Clinical protozoology

Personal website

Professor Peter O'Donoghue's website

About me

Following my doctorate in Adelaide in 1979, I was an Alexander von Humboldt Research Fellow in Germany from 1980-82, then a Research Scientist in the Institute of Medical and Veterinary Science in Adelaide until 1994 when I joined the University of Queensland as Parasitologist (specializing in protozoology). I completed a GCEd in tertiary teaching and won an Award for Excellence in Teaching in 2000, an Australian Award for University Teaching in Biological Sciences, Health and Related Studies and was a joint winner of the Prime-Minister’s Award for University Teacher of the Year in 2002. I was awarded a DSc by the University of Queensland in 2005 for my studies on protozoan diseases of humans and animals, and was elected a Fellow of the Australian Society for Parasitology in 2006.

Research focus and collaborations

My area of specialisation is clinical protozoology and I practice as a diagnostician; i.e. I identify protozoan parasites in vertebrate hosts. My goal is to characterize those species occurring in Australia. My studies are deliberately parochial as our continent is simply the last great unexplored bastion for micro-fauna. Little is known about protozoa in the gut, blood and tissues of our unique native animals.

I seek to define the morphology, biology, phylogeny and pathogenicity of protozoan species endemic in Australian hosts, including sporozoa, ciliates, flagellates and amoebae in mammals, birds, reptiles and fish. My research involves studying parasite form and function as well as host-parasite interactions resulting in disease. I apply conventional and contemporary technologies to study organismal, cellular and molecular biology, including light and electron microscopy, biochemical and immunological assays, protein profiling and nucleotide analyses.

I have specialized in five major areas of research: cyst-forming sporozoa in humans and domestic animals (esp. abortifacients); enteric coccidia in humans and wildlife (diarrhoeal diseases); protozoa affecting aquaculture (those causing lesions); endosymbiotic protozoa in herbivores (vital to ‘rumen’ ecosystems); and protozoal biodiversity (species richness).

Teaching interests

Foundational (enabling) sciences, preclinical microbiology, applied parasitology.

Achievements and awards

  • Fellow, Australian Society for Parasitology Inc.
  • Life Member, Australian Association of von Humboldt Fellows
  • Member, Water Quality & Vet Lab Testing, National Association of Testing Authorities (NATA)
  • Member, Teaching and Learning Committee, School of Chemistry & Molecular Biosciences, UQ
  • Chief Departmental Examiner, School of Chemistry & Molecular Biosciences, UQ

Selected publications

Researcher biography

Clinical protozoology.

My area of specialization is clinical protozoology and I practice essentially as a diagnostician; i.e. I detect and study unicellular protozoan parasites infecting vertebrate hosts. I have long been fascinated by their extreme biodiversity as manifest by considerable variation in their structure, function and mode of existence. The prevailing theme of my research is to discover and describe protozoan species in Australian animals. My studies are deliberately parochial as our continent is simply the last great unexplored bastion for micro-fauna. Little is known about protozoa in the gut, blood and tissues of native mammals, birds, reptiles and fish. I seek to define the morphology, biology, historical zoogeography and pathogenicity of endemic protozoan species. I want to know their identity, origins and interactions with their hosts. Despite the diversity of hosts sampled, I confine my studies to four main protozoan assemblages: flagellates, amoebae, ciliates and sporozoa. I have detected a high degree of endemicity of these groups in Australian vertebrates suggesting their evolution in long isolation.

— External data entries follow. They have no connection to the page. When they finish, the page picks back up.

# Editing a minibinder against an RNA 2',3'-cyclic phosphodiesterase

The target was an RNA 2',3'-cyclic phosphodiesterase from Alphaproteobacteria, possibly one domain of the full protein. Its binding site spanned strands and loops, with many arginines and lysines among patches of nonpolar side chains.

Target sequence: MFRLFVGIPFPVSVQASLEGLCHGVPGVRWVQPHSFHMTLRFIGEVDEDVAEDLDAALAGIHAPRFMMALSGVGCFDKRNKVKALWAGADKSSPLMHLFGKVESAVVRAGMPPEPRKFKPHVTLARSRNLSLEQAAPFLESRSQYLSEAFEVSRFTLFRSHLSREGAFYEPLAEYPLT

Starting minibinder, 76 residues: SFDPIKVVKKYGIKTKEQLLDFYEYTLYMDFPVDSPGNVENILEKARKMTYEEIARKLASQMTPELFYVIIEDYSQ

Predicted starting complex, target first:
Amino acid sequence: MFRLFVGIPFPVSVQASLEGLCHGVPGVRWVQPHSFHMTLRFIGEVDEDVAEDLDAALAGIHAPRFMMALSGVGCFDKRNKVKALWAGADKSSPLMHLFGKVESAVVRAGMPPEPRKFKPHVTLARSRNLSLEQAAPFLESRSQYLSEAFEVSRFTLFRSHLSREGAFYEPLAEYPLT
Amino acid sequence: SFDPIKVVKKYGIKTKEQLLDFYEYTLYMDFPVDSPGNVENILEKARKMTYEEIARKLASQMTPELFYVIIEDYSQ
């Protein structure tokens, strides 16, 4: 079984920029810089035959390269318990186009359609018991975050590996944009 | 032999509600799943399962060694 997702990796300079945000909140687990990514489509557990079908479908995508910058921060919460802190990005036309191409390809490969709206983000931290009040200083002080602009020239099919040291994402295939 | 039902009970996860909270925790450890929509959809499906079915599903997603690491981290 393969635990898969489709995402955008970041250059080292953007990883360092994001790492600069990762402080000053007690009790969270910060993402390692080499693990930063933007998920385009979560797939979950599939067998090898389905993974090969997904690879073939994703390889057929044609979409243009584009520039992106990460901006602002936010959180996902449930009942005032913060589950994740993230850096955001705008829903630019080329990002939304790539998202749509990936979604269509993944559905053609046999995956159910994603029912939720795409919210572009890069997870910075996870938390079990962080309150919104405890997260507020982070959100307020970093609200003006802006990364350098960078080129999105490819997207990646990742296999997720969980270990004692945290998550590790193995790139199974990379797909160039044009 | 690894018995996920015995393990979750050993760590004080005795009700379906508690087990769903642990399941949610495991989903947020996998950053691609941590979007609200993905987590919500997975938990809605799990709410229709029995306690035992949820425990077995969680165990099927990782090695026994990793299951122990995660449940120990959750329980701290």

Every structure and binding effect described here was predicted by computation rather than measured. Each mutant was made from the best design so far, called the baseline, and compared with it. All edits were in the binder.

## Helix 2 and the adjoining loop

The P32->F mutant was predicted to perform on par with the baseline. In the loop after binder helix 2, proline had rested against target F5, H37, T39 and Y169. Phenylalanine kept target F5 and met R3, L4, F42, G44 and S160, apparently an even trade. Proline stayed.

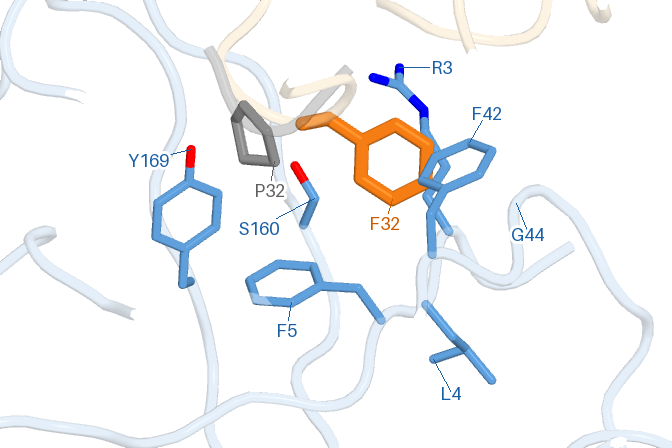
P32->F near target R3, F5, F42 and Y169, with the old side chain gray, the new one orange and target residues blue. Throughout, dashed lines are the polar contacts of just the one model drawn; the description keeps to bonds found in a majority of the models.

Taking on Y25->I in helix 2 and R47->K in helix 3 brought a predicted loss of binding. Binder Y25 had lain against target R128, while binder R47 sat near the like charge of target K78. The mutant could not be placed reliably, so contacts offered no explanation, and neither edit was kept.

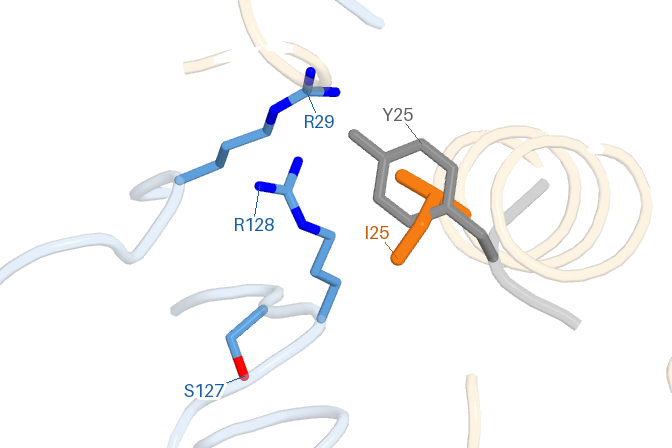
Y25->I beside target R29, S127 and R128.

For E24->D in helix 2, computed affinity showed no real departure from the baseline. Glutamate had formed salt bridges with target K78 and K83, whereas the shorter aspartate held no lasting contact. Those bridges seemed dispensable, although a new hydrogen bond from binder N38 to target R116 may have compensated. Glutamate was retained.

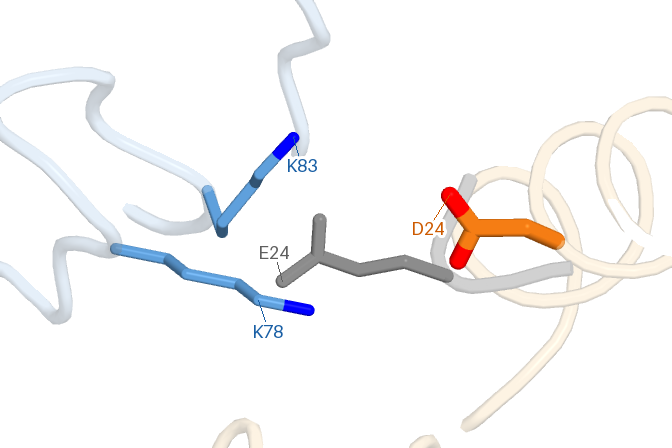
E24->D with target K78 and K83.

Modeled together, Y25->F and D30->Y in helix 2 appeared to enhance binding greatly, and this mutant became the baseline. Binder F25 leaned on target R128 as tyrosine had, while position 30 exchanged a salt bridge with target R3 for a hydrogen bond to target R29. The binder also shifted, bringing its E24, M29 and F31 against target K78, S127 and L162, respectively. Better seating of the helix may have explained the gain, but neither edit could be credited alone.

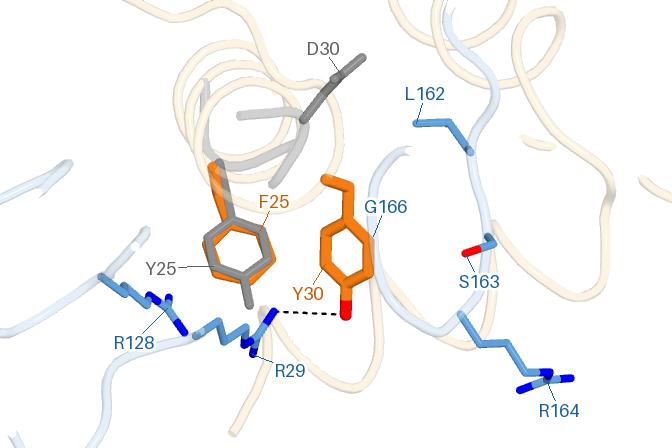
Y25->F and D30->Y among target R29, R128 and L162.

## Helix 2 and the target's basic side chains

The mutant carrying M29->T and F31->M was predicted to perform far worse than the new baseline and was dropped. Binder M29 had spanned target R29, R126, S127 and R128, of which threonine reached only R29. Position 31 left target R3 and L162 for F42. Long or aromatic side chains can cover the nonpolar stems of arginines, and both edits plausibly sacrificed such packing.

I determine the cellular and subcellular structure of protozoan isolates, explore their developmental cycles and examine their pathogenicity. I employ special techniques in light and electron microscopy, biochemical and immunological assays and protein and nucleic acid analyses. I evaluate morphological and molecular characters for the differential diagnosis of species and to provide reliable markers for biological traits of clinical and epidemiological significance. I determine relationships between the site of infection, parasite pathogenicity, host specificity and mode of transmission. Many protozoan species have fast life-cycles which out-race host immune responses. They invade host tissues, proliferate rapidly and then exit the host as encysted stages infective to other hosts. Resultant diseases are therefore often rapid, acute and severe. Other protozoan species have slow life-cycles where they hide in host tissues to optimize their chances of being taken up by predators or invertebrate vectors. These species cause protracted, chronic diseases often characterized by space-occupying lesions. Effective treatment and control relies on a thorough knowledge of the parasites involved, their effects on their hosts and the epidemiology of infections.